Data records:

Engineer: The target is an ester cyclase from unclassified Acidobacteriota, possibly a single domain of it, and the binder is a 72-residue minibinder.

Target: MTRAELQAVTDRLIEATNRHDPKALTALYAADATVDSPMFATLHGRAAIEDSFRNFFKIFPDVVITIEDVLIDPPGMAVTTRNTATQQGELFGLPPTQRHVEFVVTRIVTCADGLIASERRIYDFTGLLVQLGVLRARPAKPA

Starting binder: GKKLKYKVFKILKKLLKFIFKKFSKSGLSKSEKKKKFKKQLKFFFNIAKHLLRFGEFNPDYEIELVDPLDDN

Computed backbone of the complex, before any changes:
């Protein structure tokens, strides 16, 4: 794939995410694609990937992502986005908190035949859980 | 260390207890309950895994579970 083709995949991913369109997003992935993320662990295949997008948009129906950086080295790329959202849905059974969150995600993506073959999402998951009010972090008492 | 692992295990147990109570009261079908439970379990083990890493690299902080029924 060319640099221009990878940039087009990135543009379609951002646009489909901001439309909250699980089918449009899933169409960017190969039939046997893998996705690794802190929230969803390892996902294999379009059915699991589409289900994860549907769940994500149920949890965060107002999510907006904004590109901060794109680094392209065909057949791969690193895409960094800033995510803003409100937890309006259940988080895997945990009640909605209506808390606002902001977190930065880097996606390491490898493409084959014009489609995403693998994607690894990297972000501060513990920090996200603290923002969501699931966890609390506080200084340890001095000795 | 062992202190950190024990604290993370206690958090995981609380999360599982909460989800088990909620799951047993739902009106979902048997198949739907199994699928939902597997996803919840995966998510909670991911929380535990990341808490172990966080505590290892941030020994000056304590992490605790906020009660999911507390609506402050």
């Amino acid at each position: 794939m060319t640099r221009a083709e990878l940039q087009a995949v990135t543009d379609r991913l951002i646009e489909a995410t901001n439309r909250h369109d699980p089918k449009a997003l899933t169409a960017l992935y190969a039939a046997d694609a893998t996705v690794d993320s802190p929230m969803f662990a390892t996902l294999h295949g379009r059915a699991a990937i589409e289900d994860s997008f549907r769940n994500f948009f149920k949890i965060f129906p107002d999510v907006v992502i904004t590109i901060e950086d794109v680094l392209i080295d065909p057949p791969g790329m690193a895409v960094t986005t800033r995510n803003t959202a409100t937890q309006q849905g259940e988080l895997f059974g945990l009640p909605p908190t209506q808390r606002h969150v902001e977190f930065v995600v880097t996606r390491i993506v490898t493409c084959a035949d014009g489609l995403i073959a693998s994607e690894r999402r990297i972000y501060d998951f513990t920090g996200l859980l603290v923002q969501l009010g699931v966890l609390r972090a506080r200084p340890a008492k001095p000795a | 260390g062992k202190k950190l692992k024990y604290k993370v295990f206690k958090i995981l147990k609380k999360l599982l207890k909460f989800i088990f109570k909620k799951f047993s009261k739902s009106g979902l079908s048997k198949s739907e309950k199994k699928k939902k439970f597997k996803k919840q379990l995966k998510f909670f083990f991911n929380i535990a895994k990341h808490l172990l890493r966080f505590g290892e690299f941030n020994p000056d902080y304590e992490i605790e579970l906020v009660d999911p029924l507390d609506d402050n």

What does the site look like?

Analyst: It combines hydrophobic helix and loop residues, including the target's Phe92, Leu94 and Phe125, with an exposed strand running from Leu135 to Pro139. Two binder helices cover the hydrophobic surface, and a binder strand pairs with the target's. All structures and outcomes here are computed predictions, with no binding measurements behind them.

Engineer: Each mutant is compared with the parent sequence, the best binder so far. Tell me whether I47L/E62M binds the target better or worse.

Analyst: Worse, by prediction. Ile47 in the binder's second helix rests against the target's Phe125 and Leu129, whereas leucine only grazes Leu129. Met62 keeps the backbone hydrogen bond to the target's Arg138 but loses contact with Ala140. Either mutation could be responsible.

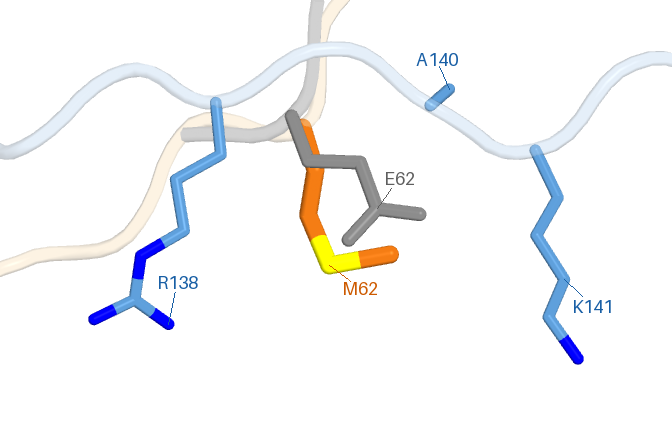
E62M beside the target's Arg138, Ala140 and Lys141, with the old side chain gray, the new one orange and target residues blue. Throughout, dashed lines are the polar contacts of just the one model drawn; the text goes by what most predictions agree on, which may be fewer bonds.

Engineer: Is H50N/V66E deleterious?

Assignment
Every line above that contains "backbone" counts once. Give the number of those lines and nothing more.

Response
2